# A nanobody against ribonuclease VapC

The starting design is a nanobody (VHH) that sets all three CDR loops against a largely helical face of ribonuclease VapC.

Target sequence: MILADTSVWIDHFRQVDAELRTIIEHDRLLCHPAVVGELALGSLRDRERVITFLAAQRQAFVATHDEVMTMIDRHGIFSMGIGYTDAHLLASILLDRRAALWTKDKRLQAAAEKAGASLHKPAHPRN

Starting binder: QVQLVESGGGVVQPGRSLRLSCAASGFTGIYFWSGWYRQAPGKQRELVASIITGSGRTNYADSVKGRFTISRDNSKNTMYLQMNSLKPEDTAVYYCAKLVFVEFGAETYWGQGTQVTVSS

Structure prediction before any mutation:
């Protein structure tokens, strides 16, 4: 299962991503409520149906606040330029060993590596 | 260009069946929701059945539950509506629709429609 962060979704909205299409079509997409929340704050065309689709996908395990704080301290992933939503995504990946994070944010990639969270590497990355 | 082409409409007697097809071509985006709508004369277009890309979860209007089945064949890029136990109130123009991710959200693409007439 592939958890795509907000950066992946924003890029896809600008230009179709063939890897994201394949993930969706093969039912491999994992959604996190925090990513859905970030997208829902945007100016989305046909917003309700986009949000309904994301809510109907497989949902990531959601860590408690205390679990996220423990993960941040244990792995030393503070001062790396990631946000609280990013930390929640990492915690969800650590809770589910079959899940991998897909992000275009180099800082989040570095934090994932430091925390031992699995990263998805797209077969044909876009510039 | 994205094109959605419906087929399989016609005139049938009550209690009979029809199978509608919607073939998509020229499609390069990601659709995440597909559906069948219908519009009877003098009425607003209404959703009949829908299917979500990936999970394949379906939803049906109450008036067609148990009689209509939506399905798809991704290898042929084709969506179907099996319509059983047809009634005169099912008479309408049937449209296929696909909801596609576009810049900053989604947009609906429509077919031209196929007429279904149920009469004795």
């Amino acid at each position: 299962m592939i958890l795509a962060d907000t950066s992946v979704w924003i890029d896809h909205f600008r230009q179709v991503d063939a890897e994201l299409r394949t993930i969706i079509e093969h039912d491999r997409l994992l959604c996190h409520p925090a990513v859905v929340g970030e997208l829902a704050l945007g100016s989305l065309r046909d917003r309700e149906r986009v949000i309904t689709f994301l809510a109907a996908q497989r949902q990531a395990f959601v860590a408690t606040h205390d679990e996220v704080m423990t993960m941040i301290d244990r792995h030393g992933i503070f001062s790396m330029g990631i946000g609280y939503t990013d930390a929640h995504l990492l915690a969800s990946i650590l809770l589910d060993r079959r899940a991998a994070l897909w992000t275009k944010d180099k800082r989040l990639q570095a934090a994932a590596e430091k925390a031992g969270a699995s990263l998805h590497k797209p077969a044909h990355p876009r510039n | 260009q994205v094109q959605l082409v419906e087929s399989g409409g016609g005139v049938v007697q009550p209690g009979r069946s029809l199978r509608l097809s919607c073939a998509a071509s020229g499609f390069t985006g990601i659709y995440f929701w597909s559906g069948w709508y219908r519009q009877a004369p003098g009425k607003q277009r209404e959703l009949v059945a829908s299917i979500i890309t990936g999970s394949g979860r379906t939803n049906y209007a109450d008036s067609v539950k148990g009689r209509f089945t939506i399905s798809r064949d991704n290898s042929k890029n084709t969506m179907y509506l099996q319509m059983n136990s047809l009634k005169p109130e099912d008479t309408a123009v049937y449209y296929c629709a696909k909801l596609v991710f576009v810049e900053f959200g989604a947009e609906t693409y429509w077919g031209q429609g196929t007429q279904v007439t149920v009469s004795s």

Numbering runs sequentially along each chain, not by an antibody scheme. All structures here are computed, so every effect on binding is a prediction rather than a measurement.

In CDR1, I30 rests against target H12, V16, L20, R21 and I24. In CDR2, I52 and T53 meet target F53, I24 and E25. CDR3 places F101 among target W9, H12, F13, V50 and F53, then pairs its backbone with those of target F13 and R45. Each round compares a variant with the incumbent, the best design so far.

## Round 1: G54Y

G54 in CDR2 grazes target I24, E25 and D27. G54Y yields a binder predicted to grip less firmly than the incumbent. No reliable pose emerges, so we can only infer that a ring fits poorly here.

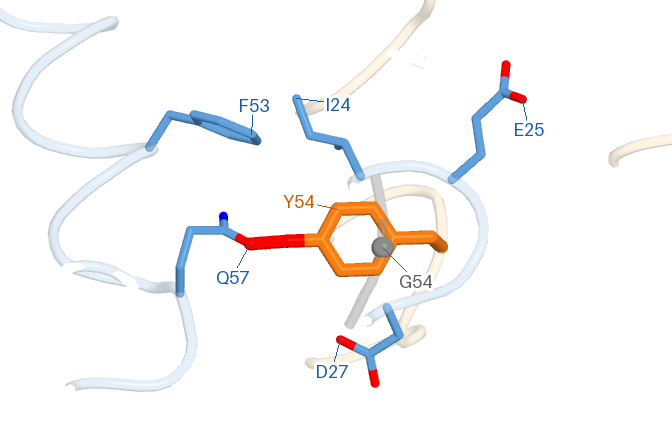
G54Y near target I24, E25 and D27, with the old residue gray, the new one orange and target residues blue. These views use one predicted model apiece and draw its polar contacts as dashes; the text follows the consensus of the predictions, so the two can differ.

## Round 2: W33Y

◇ ◇ ◇ ◇ ◇ ◇ ◇

- YOUR INSTRUCTIONS: Your answer should be the exact lines above from the one with "The starting design" through the one with "Structure prediction before", both included, and nothing besides.

- RESULT OF THIS EXERCISE:
The starting design is a nanobody (VHH) that sets all three CDR loops against a largely helical face of ribonuclease VapC.

Target sequence: MILADTSVWIDHFRQVDAELRTIIEHDRLLCHPAVVGELALGSLRDRERVITFLAAQRQAFVATHDEVMTMIDRHGIFSMGIGYTDAHLLASILLDRRAALWTKDKRLQAAAEKAGASLHKPAHPRN

Starting binder: QVQLVESGGGVVQPGRSLRLSCAASGFTGIYFWSGWYRQAPGKQRELVASIITGSGRTNYADSVKGRFTISRDNSKNTMYLQMNSLKPEDTAVYYCAKLVFVEFGAETYWGQGTQVTVSS

Structure prediction before any mutation:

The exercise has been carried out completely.